Do have an afternoon snack. It's important for a couple of reasons. If you don't snack, you're going to feel either deprived and possibly overeat when dinnertime rolls around, or you'll feel entitled to eat more at mealtime since you've not had much of anything "all day," and thus, again, overeat. Remember, calorie counting is not about depriving yourself of anything, other than too many calories. Also, "between meal" snacking, allows your metabolism to keep firing up, burning more calories in the long run.
I would say that if it's possible, you'll be better off making it a healthy snack. There are all kinds of combinations you can come up with for around 200 calories. One of my favorites is a serving of cottage cheese and a serving of Wheat Thins. The total comes in at around 210 and the crackers give me that mouth-feel-crunch that can be so satisfying. An apple and one of those small individually wrapped round cheeses like Babybel come in around 150. A handful, that's 1 ounce, of nuts is anywhere from 170 to 210 calories depending on what kind you're eating. Cashews and pecans can be a little on the high side. A toasted English muffin at 120, coupled with a 1 tablespoon smear of peanut butter, (which melts beautifully on a warm muffin!), is a very tasty 215 calories.

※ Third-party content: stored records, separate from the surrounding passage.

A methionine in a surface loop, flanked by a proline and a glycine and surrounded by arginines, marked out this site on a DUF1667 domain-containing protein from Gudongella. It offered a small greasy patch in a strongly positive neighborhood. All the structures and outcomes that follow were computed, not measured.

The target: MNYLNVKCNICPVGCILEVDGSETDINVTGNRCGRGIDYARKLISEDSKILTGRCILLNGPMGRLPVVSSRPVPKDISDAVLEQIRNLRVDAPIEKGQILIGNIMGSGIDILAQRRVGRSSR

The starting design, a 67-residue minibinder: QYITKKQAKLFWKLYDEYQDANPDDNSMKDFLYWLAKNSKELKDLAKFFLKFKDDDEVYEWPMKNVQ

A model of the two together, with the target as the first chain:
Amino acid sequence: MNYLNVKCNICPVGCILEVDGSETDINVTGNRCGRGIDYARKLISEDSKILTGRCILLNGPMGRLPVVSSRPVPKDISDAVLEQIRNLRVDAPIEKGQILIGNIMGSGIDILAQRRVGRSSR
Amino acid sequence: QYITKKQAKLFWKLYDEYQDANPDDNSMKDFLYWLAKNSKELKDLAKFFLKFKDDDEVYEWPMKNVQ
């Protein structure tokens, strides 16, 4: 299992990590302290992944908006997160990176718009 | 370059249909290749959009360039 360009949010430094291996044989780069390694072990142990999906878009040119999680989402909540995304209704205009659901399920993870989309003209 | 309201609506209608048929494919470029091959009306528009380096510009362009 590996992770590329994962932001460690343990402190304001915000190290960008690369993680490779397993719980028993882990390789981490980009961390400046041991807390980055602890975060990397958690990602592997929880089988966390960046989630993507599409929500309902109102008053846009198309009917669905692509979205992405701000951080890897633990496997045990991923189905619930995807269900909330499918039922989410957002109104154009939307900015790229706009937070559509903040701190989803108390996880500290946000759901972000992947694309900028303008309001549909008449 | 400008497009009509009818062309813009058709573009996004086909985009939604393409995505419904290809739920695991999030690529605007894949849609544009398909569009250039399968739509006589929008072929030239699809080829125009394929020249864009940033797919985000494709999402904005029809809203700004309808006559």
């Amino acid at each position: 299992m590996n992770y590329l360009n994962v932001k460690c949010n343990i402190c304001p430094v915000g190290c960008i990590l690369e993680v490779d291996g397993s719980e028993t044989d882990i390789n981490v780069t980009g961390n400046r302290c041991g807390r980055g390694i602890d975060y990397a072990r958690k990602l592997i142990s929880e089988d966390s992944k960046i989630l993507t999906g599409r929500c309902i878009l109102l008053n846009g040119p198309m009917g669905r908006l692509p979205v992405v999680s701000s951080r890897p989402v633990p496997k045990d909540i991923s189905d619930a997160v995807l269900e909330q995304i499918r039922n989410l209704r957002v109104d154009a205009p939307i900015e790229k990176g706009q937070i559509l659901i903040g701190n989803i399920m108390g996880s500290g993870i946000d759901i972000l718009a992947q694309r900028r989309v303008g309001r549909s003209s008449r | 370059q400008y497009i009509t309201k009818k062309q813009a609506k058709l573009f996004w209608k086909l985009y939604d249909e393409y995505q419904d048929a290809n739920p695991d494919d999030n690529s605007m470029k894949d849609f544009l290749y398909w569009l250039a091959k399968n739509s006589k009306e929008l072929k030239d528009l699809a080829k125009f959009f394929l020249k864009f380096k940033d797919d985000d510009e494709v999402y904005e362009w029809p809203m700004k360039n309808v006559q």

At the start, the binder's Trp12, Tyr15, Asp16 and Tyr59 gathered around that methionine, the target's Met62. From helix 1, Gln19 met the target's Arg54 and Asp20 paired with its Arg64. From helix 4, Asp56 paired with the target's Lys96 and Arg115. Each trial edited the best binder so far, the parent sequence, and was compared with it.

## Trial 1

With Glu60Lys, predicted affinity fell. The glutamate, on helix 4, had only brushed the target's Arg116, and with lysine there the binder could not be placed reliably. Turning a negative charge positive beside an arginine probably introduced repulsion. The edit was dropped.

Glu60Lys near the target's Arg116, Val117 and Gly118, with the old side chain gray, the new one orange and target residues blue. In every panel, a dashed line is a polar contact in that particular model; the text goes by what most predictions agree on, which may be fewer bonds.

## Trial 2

Snack time need not be unhealthy filled with Cheetos and candy bars. I've found that the more unhealthy the snack, the less of it I can have which always leaves me, in the end, most unsatisfied and wanting "something else" to fill that hunger void. Nobody likes feeling hungry and if you'll eat better, you'll find that those pangs and twinges will be more easily satisfied and you'll be doing yourself a favor all the way around.